You can also find more simple example considering piecewise-linear functions $g$ and $h$. Say, the function 
$$
g(x)=\begin{cases}-1, & x\in (0,\ 0.25)\cup (0.75,\ 1)\cr 1, & x\in [0.25,\ 0.75]\cr 0 & x\not \in(0,\ 1)\end{cases} \text{ and } h(y)=g(y)
$$
satisfy all the above properties. 
The joint pdf looks as follows: 
$$
f_{X,Y}(x,y)=1_{\{0< x < 1,\ 0 < y < 1\}}+g(x)h(y) 
$$
The values of joint pdf see on the picture:  

The dependence of $X$ and $Y$ is obvious since there exist areas of zero joint probability. 
A: The two pictures below are taken from the WP page on dependent uncorrelated normal random variables.

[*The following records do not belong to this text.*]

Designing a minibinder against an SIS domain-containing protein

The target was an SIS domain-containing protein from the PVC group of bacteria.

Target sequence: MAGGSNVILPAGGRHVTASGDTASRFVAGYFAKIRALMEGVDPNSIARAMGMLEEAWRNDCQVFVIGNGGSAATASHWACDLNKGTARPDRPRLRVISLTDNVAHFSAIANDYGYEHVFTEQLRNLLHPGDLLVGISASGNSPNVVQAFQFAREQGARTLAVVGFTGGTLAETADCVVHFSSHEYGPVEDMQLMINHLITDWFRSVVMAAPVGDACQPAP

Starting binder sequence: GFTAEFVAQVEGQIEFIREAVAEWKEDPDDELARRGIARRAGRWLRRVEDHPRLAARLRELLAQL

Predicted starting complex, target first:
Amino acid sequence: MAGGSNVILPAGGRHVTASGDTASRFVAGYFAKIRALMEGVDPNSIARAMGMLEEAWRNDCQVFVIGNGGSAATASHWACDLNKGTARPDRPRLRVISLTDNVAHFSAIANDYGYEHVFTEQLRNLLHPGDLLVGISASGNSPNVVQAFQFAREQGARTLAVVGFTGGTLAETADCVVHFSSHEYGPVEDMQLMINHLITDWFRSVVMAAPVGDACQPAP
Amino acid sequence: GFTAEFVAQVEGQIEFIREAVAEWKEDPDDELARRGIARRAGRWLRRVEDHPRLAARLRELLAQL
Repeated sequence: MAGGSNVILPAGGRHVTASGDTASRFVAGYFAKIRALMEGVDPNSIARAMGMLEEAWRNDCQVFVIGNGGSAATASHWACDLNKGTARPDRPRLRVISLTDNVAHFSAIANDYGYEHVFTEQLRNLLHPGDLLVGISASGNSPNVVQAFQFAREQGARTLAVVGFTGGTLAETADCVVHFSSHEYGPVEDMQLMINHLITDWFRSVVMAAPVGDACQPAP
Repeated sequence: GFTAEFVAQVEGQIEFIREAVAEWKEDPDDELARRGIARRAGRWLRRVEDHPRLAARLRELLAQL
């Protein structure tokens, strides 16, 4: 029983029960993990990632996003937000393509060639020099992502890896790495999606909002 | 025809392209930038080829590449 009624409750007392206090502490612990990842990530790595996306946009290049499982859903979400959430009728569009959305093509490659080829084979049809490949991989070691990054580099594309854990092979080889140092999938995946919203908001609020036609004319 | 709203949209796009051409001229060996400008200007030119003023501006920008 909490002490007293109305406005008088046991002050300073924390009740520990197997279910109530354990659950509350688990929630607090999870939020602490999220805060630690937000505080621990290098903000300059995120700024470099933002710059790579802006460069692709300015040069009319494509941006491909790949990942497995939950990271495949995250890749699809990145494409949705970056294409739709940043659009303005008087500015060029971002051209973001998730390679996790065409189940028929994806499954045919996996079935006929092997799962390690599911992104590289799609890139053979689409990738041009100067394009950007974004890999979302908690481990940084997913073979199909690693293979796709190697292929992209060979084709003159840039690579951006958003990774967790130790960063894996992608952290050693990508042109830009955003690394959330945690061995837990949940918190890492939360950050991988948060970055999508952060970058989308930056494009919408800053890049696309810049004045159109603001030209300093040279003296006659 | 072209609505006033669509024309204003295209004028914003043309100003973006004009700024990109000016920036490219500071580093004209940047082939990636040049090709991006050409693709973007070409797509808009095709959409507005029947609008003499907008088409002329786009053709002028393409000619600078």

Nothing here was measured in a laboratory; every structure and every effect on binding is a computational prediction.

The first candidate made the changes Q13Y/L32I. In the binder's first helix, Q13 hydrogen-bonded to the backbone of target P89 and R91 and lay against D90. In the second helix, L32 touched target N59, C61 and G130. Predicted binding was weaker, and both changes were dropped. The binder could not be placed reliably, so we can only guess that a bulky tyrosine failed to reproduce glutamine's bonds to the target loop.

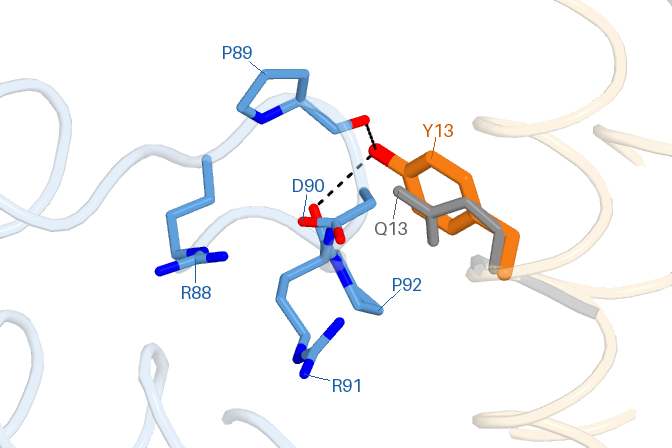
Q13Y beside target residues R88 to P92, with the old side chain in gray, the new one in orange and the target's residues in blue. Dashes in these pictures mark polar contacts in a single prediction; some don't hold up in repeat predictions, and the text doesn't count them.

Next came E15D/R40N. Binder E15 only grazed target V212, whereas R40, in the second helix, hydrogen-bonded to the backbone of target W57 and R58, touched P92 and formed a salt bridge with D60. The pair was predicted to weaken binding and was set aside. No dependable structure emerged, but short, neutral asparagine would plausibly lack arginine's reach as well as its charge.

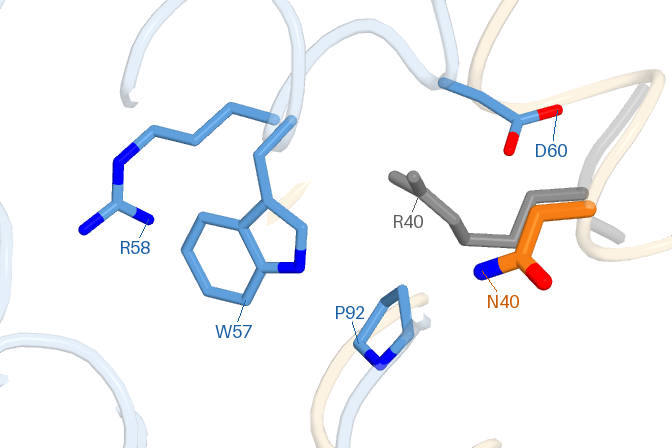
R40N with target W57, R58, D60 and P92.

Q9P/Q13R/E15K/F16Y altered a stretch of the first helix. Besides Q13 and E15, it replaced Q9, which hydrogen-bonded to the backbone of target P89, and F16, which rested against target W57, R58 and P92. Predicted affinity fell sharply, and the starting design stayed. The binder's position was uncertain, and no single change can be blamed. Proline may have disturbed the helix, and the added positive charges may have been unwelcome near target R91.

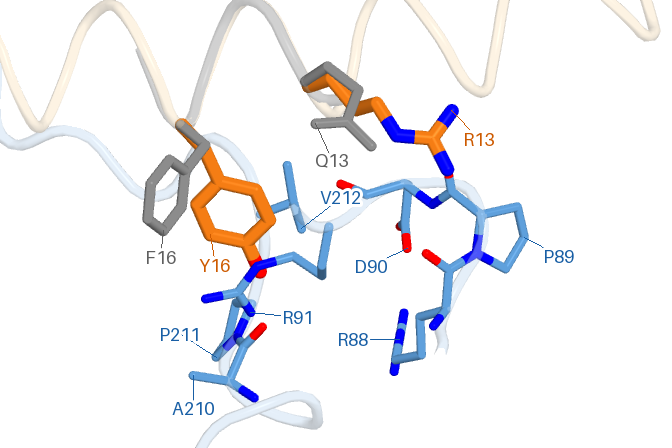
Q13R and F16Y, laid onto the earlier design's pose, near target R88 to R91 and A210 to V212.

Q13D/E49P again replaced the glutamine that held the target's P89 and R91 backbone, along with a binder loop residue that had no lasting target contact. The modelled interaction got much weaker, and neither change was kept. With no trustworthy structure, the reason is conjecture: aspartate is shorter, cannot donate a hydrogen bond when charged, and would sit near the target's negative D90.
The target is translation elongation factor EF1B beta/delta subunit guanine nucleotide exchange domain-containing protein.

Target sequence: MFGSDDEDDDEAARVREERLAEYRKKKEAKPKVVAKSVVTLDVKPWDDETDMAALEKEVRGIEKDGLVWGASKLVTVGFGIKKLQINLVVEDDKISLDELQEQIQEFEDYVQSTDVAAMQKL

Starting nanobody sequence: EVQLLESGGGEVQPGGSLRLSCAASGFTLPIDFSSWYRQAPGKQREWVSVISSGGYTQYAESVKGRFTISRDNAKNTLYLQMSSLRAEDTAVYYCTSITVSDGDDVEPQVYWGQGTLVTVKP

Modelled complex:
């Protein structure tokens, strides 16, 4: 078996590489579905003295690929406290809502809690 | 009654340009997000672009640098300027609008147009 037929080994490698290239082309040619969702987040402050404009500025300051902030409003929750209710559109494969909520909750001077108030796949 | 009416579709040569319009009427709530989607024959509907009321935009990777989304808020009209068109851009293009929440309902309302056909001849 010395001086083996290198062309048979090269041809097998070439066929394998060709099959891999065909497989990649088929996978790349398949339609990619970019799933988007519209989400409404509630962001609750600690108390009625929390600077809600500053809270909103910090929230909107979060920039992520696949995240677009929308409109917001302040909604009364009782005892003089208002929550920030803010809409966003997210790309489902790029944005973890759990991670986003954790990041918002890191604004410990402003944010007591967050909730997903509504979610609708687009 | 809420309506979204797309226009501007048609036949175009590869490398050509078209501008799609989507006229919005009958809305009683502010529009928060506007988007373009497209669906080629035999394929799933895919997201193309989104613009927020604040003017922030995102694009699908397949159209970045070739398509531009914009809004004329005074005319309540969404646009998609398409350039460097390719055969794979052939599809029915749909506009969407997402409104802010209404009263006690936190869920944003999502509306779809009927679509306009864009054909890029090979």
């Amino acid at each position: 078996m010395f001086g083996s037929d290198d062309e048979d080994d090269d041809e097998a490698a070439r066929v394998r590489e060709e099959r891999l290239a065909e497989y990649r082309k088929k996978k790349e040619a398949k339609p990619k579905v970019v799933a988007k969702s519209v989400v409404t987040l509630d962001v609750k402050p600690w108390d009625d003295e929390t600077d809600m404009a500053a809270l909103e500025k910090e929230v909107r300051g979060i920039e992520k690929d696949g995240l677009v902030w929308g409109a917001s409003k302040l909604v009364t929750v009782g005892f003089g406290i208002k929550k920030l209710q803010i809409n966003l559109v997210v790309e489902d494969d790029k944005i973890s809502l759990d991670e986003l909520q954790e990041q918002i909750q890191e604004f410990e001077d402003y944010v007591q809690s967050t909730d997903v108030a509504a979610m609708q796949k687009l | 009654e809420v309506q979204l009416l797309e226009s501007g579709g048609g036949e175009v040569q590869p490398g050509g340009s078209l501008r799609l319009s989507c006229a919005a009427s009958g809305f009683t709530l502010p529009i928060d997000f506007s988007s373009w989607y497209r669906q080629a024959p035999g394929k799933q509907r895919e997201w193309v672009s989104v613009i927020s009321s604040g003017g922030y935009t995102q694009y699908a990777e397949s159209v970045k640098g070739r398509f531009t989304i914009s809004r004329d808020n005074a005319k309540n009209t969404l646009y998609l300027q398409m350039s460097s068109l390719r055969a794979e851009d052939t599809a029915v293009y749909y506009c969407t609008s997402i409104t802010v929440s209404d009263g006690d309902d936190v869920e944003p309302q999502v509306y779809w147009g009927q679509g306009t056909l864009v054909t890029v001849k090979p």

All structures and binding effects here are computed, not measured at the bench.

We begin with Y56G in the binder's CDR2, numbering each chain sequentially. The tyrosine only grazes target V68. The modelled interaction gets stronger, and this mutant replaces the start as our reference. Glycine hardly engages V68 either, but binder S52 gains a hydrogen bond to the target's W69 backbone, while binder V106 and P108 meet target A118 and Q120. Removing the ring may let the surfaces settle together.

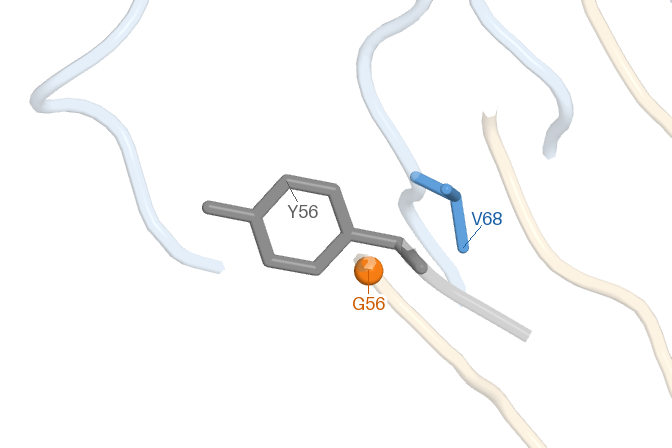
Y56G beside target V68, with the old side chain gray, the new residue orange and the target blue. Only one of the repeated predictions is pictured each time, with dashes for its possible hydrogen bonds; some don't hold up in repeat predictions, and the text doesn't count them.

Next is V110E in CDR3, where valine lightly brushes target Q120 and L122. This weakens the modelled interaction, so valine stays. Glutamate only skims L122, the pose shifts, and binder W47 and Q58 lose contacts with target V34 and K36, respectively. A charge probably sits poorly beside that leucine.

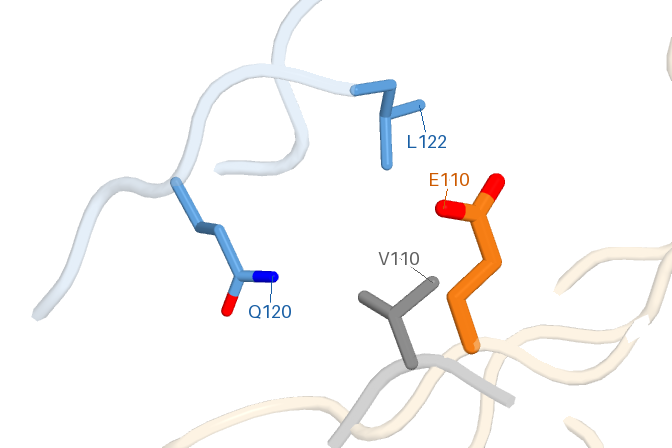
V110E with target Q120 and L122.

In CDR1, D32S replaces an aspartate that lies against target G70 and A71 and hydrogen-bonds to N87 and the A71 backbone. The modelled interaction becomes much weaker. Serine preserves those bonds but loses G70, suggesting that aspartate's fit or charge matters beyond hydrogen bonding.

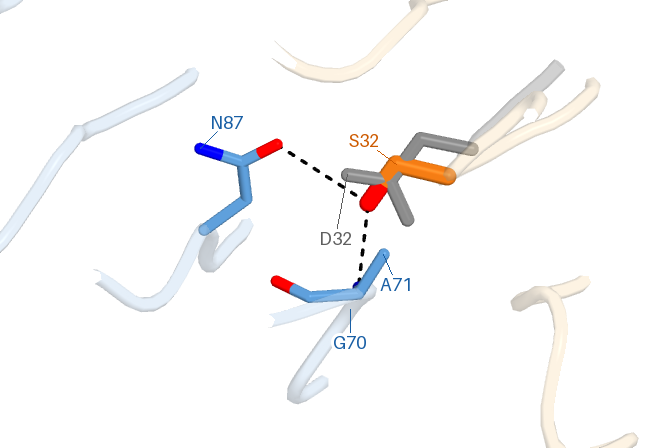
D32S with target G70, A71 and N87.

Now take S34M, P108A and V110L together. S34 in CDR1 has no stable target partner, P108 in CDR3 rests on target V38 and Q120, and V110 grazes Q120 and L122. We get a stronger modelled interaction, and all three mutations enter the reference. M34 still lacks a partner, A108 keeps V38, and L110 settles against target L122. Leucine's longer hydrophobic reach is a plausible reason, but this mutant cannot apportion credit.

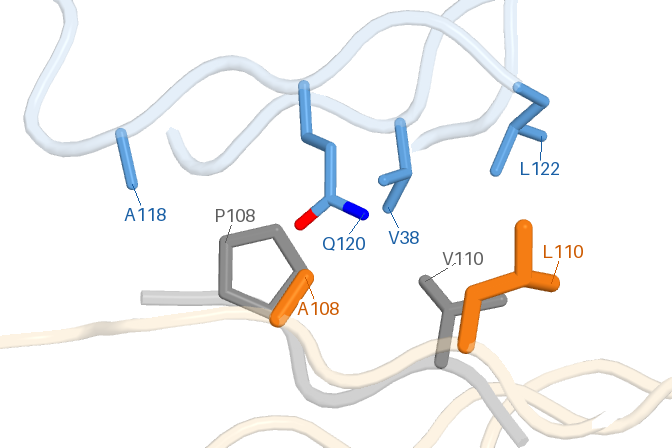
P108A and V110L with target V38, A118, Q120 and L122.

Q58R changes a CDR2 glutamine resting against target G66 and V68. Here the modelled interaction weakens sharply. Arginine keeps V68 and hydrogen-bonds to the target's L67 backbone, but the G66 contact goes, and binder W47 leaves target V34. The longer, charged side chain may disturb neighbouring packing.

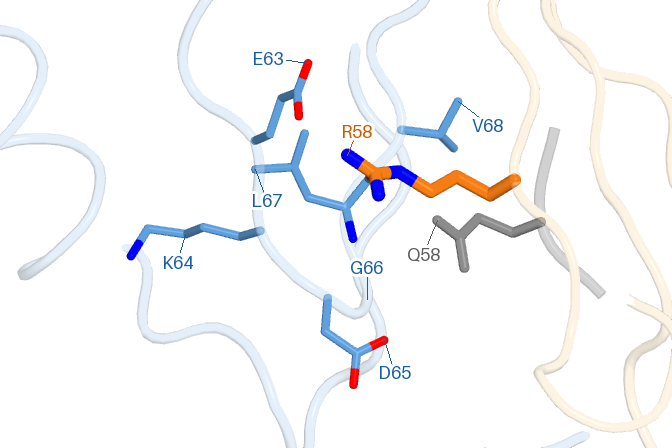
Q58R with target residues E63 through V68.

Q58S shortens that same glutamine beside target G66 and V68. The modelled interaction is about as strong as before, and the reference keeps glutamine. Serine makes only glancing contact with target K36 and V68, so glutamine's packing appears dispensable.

Although they are concerned with a different situation (normal instead of uniform distributions), each of them suggests a simple solution to your problem.
First solution:



Thus... consider $X$ uniform on $(0,A)$, $Z$ Bernoulli independent of $X$ with $P(Z=1)=\frac12$, $P(Z=0)=\frac12$, and $$Y=ZX+(1-Z)(A-X)$$ In words, $Y$ is either $X$ or $A-X$, each with probability $\frac12$, independently of the value of $X$.
Then $Y$ is uniform on $(0,A)$, $(X,Y)$ is dependent, and $E(XY)=E(X)E(Y)$ hence $(X,Y)$ is uncorrelated.
Second solution:



Your turn: can you find some formulas describing $X$ and $Y$ uniform on $(0,1)$ corresponding to this second picture, and, even more to the point, can you show that this distribution of $(X,Y)$ solves your question?